If the original is from a working device I would personally go for the closest one. If it is only a design on paper and untested this could be anybody’s guess. I would still go for the closest as somebody has done the hard work. The close one being available should be a game changer in these days of reduced supply. If it is proven wrong for some reason it can always be changed provided the physical size fits. The one originally chosen may have been influenced by availability at the time too.
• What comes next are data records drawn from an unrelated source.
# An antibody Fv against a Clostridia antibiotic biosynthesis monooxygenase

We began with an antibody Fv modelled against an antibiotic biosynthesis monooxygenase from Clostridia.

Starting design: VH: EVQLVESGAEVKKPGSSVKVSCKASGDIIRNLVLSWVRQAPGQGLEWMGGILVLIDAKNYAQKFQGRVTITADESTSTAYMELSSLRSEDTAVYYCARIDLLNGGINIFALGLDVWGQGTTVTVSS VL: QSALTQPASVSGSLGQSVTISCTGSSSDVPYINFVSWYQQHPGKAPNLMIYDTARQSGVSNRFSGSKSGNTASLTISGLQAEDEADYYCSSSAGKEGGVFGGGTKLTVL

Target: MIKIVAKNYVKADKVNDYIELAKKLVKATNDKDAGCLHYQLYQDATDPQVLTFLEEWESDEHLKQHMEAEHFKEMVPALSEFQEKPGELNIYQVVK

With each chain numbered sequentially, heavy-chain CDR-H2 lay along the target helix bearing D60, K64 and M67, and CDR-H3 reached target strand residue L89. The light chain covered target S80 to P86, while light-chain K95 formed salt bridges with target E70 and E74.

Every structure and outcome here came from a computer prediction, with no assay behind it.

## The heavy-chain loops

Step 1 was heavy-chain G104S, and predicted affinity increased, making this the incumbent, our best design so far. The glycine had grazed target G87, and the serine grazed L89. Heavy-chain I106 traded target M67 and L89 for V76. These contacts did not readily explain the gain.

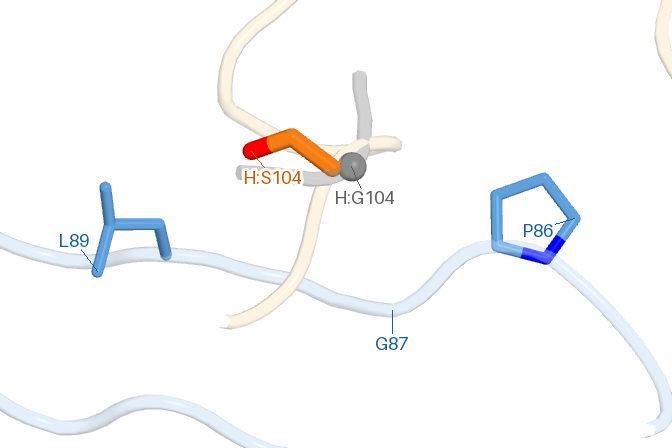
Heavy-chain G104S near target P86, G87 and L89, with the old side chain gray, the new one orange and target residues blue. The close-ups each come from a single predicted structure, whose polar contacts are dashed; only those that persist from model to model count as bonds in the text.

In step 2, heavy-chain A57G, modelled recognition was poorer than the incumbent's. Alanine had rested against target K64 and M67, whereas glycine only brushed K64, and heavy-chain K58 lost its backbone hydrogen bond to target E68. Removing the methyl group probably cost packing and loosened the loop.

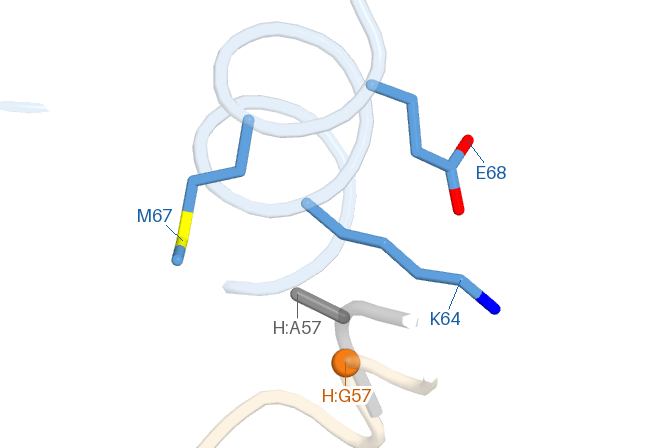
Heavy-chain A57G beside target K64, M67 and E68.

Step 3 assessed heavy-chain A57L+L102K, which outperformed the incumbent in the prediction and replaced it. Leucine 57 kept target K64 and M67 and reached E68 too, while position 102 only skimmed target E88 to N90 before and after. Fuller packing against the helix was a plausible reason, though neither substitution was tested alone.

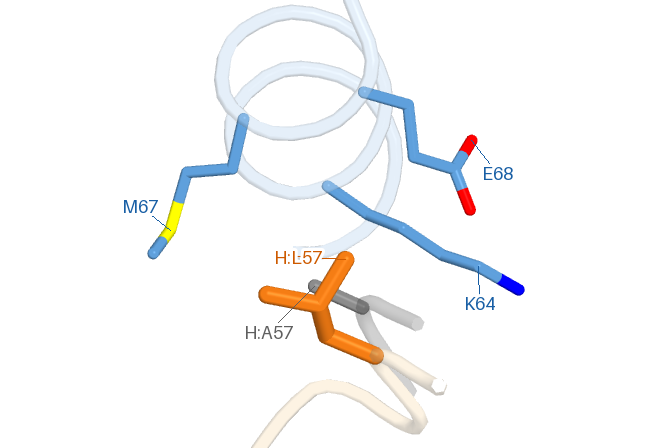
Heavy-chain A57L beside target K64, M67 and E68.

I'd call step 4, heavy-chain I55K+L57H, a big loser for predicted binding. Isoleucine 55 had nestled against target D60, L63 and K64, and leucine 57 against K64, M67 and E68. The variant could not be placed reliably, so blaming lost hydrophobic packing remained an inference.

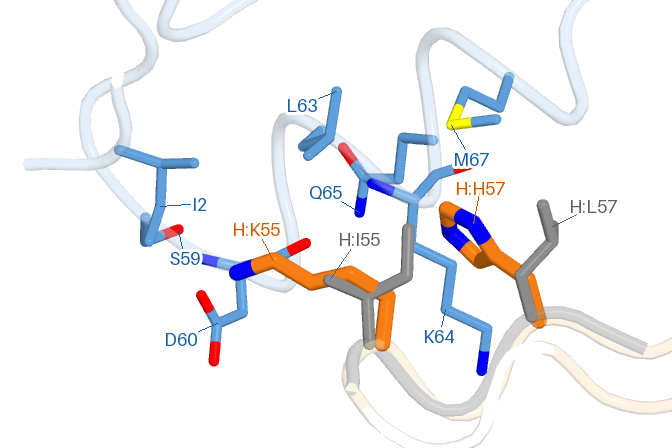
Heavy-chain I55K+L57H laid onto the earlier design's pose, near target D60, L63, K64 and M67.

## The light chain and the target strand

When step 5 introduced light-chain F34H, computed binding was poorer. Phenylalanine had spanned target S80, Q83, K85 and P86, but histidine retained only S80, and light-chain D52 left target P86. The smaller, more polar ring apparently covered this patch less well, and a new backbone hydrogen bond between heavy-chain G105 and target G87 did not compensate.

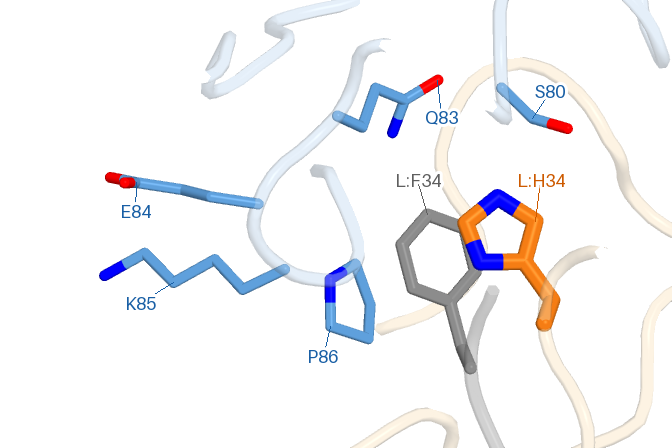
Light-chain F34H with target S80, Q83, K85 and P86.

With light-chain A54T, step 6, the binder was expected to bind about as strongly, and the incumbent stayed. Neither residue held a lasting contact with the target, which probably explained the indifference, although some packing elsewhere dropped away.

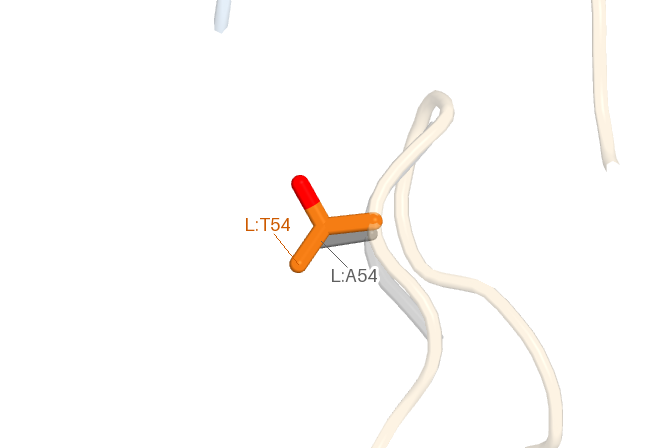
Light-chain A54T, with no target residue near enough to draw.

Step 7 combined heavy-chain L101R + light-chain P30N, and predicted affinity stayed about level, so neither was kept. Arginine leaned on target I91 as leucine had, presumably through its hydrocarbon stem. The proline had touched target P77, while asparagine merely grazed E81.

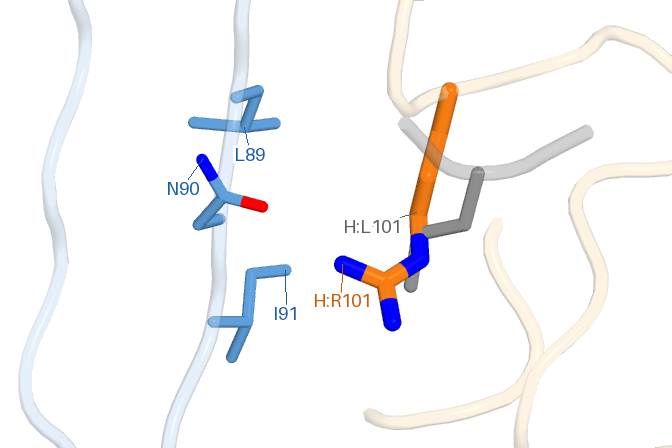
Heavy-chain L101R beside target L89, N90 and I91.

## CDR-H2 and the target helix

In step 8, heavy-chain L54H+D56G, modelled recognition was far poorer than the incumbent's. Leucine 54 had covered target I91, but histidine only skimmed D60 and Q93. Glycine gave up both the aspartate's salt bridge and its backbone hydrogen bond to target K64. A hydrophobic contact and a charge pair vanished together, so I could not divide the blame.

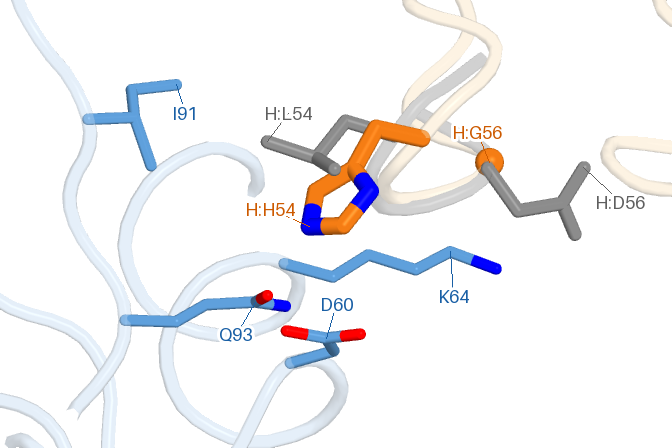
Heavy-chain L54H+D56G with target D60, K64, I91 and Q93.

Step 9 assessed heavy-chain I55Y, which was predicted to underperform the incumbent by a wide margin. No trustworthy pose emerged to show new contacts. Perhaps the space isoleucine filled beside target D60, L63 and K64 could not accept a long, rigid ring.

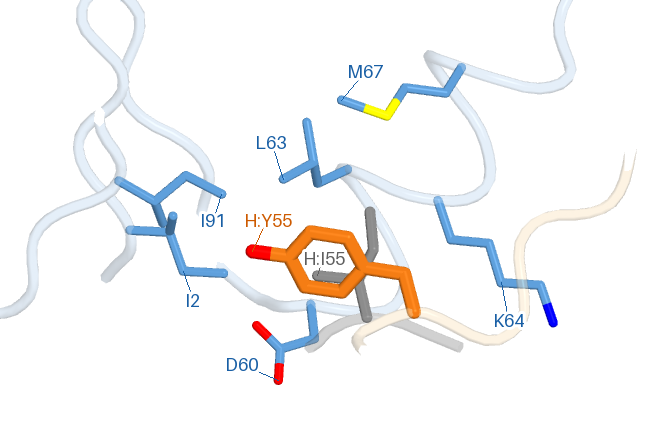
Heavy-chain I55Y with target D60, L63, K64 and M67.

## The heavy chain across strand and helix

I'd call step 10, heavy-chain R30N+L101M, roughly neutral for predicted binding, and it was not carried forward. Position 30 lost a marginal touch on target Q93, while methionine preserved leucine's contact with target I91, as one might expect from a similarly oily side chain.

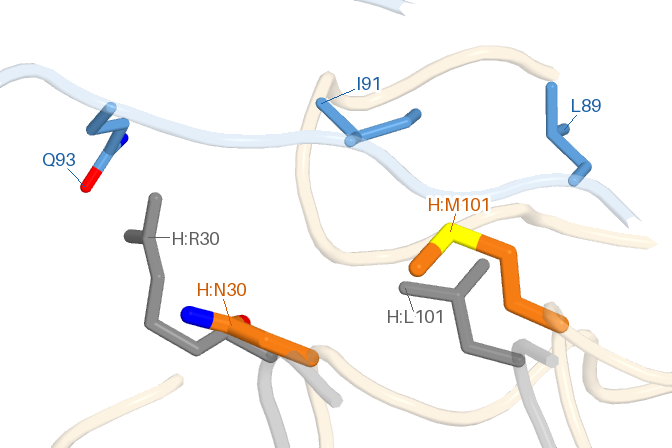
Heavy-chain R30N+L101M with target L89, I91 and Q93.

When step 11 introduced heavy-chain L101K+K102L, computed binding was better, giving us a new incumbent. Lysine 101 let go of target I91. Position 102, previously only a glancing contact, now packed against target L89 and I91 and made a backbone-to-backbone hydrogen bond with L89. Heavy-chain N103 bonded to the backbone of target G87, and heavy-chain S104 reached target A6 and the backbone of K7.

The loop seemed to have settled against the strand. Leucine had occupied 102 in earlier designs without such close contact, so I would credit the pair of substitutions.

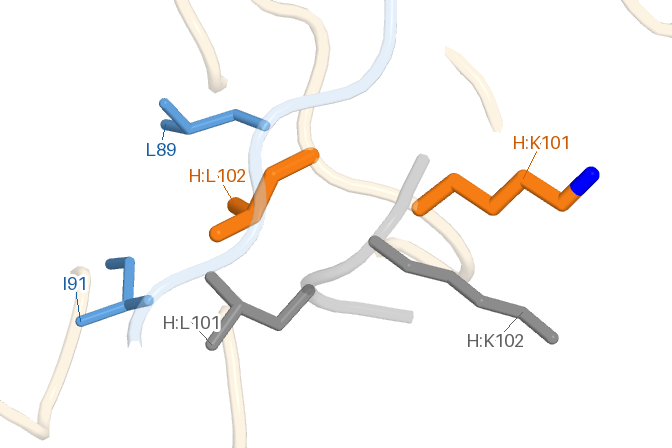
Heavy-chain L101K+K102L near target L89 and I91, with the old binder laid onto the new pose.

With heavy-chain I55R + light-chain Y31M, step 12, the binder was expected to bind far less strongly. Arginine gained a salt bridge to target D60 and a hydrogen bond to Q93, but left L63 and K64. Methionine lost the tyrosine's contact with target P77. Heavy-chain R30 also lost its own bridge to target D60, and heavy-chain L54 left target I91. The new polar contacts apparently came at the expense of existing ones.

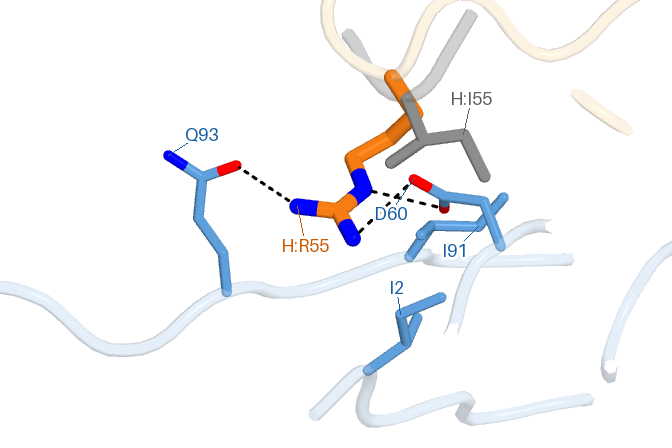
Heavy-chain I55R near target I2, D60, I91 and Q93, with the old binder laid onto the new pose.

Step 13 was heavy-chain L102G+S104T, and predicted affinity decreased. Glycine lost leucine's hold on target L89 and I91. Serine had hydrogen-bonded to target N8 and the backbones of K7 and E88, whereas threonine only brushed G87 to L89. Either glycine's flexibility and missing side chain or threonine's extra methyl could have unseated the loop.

Your comments make perfectly good sense as always. Certainly availability is the controlling factor in many of the designs I have looked at. This design is one I found from TI using an IC that is available at the moment and looks so similar to so many buck converter designs particularly the Adafruit ones I figured for my purposes it would work. I wanted an output voltage of 2.9v so did the calculations from the datasheet for the IC for the 2 in series resistors and those calcs showed 384 for R1 when using a 100 kOhm for R2 and when I looked at the WEBENCH design it showed similar numbers so I believed it. My design uses 390kOhm for R1 as that is a standard and available. The slight voltage change will be negligible I think and the output voltage is not critical as long as it is close.
If I am wrong it is not a huge investment as 5 PCB manufactured and assembled with all components is $35 plus $18 for delivery and I figure if it has problems I will have a learning experience for next time.
A good approach and a good learning experience if you are prepared to write off mistakes.
If any mistakes are only component value changes all is not lost. The boards will be re-useable and if you have 5 and only want 1 you certainly will have some spares.
Idc is the maximum current before the device cooks itself. I don’t know anything about WEBENCH, does it really put an upper limit on Idc, or is it a range of minimums based on different usage? The difference from the unobtanium inductor and the FXL0618-2R2-M is the FXL has a lower resistance (28 v 35 mΩ) so should generate less heat. That’s a good thing. I can’t think why a maximum Idc is a design parameter.
I was worried the FXL0618-2R2-M wasn’t rated for high switching frequencies but the spec say up to 5MHz so should be OK.
The original put forward by Leslie quotes typical 29mΩ and Max 35mΩ so the FXL is very close.
Edit. FXL device quotes typical 28mΩ and Max 35mΩ